== Exercise ==
Would you reproduce, without any alteration, the lines from the opening line of the entries through the line that has "Folding the sequences" in it?

** Opening Data extracts block **

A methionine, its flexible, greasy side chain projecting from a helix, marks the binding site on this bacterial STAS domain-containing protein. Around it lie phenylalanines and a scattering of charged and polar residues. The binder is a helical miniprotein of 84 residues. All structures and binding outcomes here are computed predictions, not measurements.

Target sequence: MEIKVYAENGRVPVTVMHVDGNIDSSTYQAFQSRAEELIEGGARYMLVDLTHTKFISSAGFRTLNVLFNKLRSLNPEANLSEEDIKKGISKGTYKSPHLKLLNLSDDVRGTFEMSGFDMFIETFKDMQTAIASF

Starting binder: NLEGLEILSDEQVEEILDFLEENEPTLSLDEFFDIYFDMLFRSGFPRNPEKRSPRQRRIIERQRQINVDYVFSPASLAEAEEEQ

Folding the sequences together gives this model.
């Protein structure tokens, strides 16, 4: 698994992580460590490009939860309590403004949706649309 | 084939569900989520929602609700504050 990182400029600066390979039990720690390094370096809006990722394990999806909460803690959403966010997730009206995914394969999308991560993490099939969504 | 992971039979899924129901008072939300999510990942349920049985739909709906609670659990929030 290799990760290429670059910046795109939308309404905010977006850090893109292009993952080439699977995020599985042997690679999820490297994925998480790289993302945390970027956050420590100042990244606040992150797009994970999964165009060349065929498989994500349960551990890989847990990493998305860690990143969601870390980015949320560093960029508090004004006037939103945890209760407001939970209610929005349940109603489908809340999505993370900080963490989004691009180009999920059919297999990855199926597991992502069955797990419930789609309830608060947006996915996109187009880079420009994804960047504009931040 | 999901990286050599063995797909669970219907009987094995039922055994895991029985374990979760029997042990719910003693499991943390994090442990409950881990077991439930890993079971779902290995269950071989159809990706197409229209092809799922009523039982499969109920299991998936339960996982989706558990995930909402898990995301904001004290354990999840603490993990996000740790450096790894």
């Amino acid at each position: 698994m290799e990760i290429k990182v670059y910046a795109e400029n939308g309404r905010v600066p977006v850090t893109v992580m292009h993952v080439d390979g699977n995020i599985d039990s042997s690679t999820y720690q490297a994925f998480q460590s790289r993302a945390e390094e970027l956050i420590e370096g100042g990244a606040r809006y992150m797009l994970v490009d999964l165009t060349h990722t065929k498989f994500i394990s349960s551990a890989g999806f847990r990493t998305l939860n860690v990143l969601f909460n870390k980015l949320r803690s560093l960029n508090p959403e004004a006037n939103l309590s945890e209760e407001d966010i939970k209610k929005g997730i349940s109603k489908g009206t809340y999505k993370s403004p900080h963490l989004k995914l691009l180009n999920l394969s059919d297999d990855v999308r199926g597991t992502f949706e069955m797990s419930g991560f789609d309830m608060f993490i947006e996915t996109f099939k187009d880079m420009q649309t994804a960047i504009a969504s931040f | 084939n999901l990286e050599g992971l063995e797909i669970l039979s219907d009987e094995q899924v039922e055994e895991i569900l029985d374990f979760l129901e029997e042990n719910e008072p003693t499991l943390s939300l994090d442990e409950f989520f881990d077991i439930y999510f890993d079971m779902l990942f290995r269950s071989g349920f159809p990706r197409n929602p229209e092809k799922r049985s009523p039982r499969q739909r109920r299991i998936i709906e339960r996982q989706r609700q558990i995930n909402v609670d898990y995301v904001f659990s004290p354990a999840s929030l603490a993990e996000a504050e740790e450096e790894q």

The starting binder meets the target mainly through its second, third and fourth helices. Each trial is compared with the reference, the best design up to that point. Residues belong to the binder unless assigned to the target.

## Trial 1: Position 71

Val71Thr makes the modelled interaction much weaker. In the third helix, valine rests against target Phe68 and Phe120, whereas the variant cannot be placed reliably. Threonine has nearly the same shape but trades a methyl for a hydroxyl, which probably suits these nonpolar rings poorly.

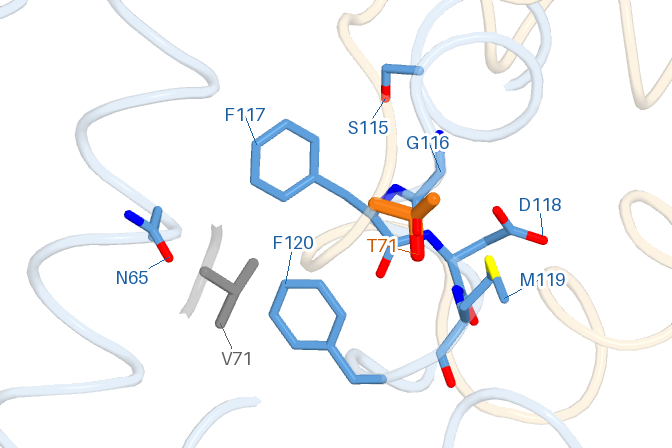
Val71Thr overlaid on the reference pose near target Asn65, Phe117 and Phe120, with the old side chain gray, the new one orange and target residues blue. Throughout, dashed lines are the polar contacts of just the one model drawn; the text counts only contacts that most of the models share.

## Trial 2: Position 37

** Closing Data extracts block **

== Answer ==
A methionine, its flexible, greasy side chain projecting from a helix, marks the binding site on this bacterial STAS domain-containing protein. Around it lie phenylalanines and a scattering of charged and polar residues. The binder is a helical miniprotein of 84 residues. All structures and binding outcomes here are computed predictions, not measurements.

Target sequence: MEIKVYAENGRVPVTVMHVDGNIDSSTYQAFQSRAEELIEGGARYMLVDLTHTKFISSAGFRTLNVLFNKLRSLNPEANLSEEDIKKGISKGTYKSPHLKLLNLSDDVRGTFEMSGFDMFIETFKDMQTAIASF

Starting binder: NLEGLEILSDEQVEEILDFLEENEPTLSLDEFFDIYFDMLFRSGFPRNPEKRSPRQRRIIERQRQINVDYVFSPASLAEAEEEQ

Folding the sequences together gives this model.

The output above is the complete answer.